Q: What is a “cute hoor”?
A: Acute hoorism – not to be confused with chronic hoorism – is a condition whereby a person or persons previously considered ethical suddenly experience an urge to pull a stroke. Chronic hoorism, by contrast, is a sometimes life-long inability to see a possible stroke and not pull it. The latter condition was thought to have been eradicated in February 2011, but a number of suspected new cases have since been reported.
Q: Is there a difference between a left-side stroke and a right-side one?
A: Yes, right-sided strokes tend to be bigger, because the right side controls most major functions in the body politic. But left-side strokes are by no means uncommon, and can be equally unpleasant when they happen.
Q: Can a right-side stroke cause partial paralysis on the left?
A: It appears so.
Q: Does this sometimes prevent the left from doing, as it were, the right thing?
A: Yes.
Q: Can the effects of a stroke disappear completely overnight?
A: Yes, in one famous case in West Dublin, a stroke caused newly-planted trees to appear in a housing estate on the eve of a by-election. This was expected to result in the success of Candidate A. But in fact, Candidate B was elected. Then the trees were removed as well. The stroke left no apparent after-effects whatsoever.

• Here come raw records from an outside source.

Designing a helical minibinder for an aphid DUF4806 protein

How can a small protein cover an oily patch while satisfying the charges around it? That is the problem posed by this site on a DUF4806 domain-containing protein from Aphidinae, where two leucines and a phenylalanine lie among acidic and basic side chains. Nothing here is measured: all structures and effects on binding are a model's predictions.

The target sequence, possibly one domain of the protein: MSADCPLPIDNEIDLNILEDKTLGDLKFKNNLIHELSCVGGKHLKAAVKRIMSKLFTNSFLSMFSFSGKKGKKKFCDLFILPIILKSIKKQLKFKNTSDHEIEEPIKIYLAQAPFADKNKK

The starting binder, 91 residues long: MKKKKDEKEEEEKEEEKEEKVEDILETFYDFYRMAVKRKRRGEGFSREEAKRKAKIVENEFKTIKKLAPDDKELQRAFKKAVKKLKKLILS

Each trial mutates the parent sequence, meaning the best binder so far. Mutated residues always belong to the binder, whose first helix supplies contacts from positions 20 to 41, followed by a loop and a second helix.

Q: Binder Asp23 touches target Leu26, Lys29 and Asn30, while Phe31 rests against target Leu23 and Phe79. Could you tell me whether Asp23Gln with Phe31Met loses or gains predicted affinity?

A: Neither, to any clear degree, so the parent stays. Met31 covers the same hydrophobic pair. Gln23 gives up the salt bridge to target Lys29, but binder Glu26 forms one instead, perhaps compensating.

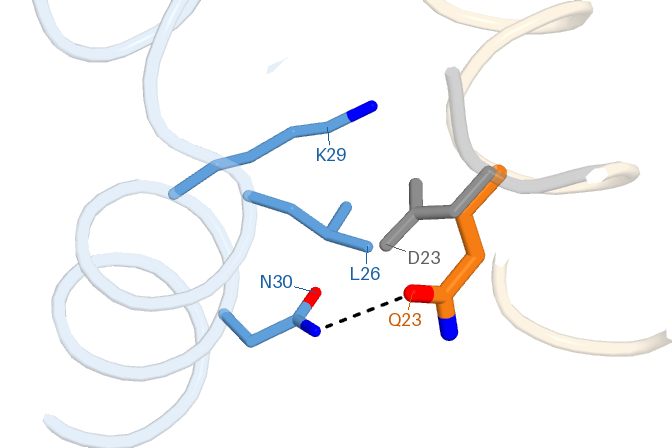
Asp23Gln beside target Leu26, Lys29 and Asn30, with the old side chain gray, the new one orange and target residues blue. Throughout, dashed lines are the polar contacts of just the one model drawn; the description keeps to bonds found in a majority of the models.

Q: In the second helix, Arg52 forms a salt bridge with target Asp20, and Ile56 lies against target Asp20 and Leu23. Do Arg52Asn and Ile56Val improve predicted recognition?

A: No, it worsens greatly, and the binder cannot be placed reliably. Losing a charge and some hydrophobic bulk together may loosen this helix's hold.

Q: Can health service stake-holders do anything to prevent strokes happening?
A: Maybe. If you have a stake, you could try driving it through the heart of gombeen politics at a crossroads around midnight and then decapitating the body and burying the head separately, having stuffing garlic in its mouth. But really, you’d be better off leaving that sort of thing to professionals.
Q : Is there a useful acronym for a list of questions by which people can identify a stroke and know what to do?
A: Yes, it’s called FAST and it goes as follows: F: Face. Has a politician’s face changed suddenly, causing him to wink in a knowing manner or to make a gesture, with the addition of a finger pressed to his lips or nose, suggesting the need for silence? A: Arms. Have other people’s arms developed a habit of slapping the politician’s back, or scratching it, for no apparent reason? S: Speech. Is the politician experiencing speech difficulties, such as a speech in which his junior minister gets through a whole confidence-motion debate without mentioning his name? Conversely, have you heard the politician asking anybody: “You won’t forget that come polling day now, will you?” T: Time. If the answer to any of the above is Yes, there may be grounds to believe that the politician has pulled a FAST one. In that case, it’s time to call your nearest newspaper. Don’t delay. Our stroke specialists are waiting to hear from you now.